WORK INSTRUCTION: Pull every line containing the word "polar" from the records.

** Opening DATA block **

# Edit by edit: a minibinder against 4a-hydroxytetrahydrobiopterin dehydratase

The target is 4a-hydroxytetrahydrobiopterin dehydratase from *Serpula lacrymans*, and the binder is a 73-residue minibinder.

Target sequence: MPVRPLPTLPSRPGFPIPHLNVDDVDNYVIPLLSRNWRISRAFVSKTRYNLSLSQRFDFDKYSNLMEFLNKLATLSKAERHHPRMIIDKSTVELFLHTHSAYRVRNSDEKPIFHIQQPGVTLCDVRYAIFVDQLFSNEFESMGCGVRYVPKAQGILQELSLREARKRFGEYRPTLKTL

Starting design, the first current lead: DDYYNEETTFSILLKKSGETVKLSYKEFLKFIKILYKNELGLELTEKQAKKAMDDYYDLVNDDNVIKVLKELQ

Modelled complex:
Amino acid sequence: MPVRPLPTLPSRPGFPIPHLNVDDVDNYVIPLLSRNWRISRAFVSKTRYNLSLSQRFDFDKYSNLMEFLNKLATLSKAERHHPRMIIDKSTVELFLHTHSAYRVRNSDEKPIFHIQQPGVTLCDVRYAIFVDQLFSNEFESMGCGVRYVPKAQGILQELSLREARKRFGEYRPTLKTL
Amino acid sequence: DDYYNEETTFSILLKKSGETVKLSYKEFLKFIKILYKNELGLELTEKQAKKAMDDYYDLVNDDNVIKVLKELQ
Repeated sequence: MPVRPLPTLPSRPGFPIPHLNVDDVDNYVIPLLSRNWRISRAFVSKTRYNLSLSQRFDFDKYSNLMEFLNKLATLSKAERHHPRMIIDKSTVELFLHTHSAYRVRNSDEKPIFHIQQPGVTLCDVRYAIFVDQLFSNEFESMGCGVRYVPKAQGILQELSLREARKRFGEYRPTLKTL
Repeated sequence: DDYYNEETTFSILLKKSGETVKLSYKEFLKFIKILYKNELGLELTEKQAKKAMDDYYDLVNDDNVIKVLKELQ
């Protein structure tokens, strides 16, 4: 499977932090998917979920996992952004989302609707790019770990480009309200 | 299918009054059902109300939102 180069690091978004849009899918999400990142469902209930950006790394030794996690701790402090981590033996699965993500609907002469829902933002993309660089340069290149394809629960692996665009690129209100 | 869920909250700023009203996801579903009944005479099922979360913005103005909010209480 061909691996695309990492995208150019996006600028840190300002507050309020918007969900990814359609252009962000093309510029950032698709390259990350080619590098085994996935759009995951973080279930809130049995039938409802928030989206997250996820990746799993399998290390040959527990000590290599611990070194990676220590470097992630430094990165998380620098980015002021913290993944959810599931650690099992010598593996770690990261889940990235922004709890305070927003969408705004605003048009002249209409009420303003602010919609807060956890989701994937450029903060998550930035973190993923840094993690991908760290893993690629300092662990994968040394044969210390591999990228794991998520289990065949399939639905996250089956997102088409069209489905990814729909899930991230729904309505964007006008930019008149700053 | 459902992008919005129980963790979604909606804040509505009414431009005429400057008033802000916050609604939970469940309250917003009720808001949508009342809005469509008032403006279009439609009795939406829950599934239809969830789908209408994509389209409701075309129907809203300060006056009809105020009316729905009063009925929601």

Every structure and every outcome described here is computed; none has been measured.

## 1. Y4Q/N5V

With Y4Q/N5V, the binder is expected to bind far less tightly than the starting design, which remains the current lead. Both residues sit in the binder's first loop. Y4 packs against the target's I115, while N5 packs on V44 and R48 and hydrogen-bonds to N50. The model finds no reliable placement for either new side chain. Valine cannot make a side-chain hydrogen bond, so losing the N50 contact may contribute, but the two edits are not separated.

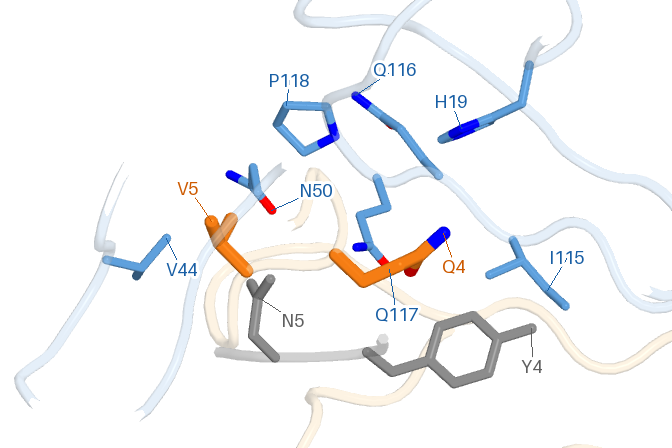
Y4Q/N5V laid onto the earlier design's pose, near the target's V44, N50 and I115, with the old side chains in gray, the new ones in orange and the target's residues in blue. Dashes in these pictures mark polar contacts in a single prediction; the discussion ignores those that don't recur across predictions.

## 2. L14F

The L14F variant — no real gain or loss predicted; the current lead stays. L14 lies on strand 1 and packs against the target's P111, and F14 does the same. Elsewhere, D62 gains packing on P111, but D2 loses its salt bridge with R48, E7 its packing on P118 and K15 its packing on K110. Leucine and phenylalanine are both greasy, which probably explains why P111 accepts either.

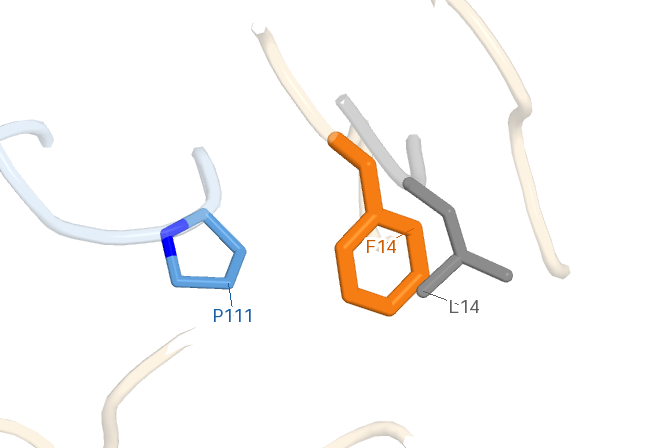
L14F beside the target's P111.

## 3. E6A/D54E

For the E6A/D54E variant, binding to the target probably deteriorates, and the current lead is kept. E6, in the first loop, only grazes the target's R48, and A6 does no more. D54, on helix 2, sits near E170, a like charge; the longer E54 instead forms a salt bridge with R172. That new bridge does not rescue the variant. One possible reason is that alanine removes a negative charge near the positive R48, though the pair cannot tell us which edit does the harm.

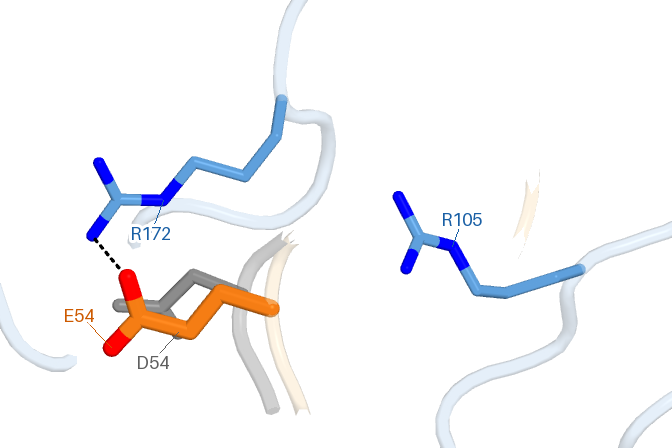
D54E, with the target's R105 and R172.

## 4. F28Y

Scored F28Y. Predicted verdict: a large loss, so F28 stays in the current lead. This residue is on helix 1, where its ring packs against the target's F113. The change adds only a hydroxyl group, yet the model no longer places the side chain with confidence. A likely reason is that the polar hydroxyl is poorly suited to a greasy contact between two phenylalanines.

** Closing DATA block **

EXERCISE SOLUTION:
Y4Q/N5V laid onto the earlier design's pose, near the target's V44, N50 and I115, with the old side chains in gray, the new ones in orange and the target's residues in blue. Dashes in these pictures mark polar contacts in a single prediction; the discussion ignores those that don't recur across predictions.
Scored F28Y. Predicted verdict: a large loss, so F28 stays in the current lead. This residue is on helix 1, where its ring packs against the target's F113. The change adds only a hydroxyl group, yet the model no longer places the side chain with confidence. A likely reason is that the polar hydroxyl is poorly suited to a greasy contact between two phenylalanines.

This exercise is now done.